● INPUT MATERIAL
—————
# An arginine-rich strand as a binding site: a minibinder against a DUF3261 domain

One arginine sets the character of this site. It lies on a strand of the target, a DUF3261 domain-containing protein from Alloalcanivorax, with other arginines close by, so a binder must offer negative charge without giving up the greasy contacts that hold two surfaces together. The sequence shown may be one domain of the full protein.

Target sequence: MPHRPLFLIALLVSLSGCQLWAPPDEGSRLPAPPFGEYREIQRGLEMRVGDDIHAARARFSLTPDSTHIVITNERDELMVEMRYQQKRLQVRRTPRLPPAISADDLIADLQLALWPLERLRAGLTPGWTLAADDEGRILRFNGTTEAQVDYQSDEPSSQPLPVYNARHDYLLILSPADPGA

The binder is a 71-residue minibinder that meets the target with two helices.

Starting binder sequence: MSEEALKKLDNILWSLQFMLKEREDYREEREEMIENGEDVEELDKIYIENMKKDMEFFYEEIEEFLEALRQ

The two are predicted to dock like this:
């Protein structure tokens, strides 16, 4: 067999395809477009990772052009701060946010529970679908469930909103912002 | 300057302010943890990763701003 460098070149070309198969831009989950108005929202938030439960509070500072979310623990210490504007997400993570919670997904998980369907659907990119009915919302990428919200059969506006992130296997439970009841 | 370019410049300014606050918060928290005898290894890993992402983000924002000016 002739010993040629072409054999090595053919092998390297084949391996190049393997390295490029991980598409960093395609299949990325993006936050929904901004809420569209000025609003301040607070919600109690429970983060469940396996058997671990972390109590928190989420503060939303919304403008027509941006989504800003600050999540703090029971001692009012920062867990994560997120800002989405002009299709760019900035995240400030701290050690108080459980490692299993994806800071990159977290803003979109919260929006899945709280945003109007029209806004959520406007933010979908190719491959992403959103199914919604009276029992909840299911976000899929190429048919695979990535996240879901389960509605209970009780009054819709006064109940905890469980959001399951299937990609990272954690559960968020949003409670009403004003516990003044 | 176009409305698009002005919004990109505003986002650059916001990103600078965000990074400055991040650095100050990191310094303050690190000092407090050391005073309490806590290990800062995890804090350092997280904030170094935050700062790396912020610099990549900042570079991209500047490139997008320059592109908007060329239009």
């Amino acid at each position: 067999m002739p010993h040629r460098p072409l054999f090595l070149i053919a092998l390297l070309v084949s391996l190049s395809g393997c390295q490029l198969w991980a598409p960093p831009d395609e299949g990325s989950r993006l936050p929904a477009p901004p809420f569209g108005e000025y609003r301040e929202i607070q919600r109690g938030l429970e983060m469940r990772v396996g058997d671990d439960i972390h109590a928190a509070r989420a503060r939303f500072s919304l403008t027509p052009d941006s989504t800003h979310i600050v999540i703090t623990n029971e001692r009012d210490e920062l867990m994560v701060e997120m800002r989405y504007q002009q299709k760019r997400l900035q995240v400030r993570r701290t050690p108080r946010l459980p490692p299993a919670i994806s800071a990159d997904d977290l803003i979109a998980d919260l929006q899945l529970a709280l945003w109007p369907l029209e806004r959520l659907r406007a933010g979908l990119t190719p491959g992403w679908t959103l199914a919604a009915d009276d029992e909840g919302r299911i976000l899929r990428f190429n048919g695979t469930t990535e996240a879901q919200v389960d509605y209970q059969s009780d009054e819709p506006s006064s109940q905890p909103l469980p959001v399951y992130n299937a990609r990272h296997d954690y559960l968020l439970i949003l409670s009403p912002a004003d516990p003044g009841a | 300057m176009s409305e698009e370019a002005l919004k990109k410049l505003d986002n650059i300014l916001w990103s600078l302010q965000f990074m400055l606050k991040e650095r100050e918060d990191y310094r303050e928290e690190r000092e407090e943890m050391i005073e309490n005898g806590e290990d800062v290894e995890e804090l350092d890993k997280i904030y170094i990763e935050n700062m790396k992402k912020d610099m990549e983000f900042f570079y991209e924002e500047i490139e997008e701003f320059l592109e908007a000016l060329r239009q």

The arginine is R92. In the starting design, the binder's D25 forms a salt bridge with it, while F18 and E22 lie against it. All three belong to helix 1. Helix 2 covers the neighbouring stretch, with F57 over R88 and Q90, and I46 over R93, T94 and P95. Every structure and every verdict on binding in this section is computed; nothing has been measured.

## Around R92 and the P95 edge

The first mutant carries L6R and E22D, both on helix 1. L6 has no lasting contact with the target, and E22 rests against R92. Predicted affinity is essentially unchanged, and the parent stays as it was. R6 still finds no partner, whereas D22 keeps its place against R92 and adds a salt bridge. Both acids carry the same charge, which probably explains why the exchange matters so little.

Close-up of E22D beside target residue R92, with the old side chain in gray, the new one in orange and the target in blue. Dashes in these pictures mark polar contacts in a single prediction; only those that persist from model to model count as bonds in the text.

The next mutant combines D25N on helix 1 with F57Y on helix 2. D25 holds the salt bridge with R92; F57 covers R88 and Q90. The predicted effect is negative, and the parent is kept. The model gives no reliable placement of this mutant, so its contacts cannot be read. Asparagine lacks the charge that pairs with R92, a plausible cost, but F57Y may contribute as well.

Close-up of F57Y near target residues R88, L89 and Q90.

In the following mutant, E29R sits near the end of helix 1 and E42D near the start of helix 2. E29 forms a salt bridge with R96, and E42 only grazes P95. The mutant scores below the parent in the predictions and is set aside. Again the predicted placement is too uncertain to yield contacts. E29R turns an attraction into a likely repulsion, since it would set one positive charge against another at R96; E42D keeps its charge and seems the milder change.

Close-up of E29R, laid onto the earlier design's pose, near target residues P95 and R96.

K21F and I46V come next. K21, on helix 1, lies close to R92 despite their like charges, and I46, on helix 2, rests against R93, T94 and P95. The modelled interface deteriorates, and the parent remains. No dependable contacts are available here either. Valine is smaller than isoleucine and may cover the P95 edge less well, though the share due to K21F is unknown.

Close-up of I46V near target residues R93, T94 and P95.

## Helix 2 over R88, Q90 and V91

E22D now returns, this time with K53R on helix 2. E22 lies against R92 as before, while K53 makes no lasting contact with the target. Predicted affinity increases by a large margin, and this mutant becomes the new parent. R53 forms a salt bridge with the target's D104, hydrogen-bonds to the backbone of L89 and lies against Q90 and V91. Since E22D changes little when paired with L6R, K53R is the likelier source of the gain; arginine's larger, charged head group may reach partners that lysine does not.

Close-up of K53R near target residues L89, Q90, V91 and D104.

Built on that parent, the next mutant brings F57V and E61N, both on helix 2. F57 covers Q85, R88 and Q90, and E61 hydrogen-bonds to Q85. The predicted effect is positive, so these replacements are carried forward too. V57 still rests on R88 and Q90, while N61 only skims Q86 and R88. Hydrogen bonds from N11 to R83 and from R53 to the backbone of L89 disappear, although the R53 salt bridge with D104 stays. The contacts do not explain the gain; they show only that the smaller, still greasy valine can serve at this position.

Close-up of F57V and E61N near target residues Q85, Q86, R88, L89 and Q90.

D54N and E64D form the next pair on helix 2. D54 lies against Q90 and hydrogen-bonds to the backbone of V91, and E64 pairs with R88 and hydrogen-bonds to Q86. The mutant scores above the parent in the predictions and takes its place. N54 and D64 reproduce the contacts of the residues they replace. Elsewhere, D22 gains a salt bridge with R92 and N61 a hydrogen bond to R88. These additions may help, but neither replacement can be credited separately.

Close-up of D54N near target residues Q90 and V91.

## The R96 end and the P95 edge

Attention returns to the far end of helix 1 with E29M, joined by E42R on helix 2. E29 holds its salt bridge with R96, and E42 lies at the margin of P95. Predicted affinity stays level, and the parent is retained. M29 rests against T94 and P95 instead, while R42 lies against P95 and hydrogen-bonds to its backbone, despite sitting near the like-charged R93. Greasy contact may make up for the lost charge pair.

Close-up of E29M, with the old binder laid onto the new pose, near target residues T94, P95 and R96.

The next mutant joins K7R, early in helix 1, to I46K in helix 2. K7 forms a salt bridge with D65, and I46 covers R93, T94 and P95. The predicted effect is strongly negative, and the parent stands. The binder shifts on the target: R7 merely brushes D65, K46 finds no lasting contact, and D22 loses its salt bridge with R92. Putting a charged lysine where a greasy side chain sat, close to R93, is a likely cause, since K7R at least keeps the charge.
—————
Find the line with "Close-up of E22D" in the material above. Reproduce it and each line after it up to and including the line with "Close-up of E29R, laid".

Close-up of E22D beside target residue R92, with the old side chain in gray, the new one in orange and the target in blue. Dashes in these pictures mark polar contacts in a single prediction; only those that persist from model to model count as bonds in the text.

The next mutant combines D25N on helix 1 with F57Y on helix 2. D25 holds the salt bridge with R92; F57 covers R88 and Q90. The predicted effect is negative, and the parent is kept. The model gives no reliable placement of this mutant, so its contacts cannot be read. Asparagine lacks the charge that pairs with R92, a plausible cost, but F57Y may contribute as well.

Close-up of F57Y near target residues R88, L89 and Q90.

In the following mutant, E29R sits near the end of helix 1 and E42D near the start of helix 2. E29 forms a salt bridge with R96, and E42 only grazes P95. The mutant scores below the parent in the predictions and is set aside. Again the predicted placement is too uncertain to yield contacts. E29R turns an attraction into a likely repulsion, since it would set one positive charge against another at R96; E42D keeps its charge and seems the milder change.

Close-up of E29R, laid onto the earlier design's pose, near target residues P95 and R96.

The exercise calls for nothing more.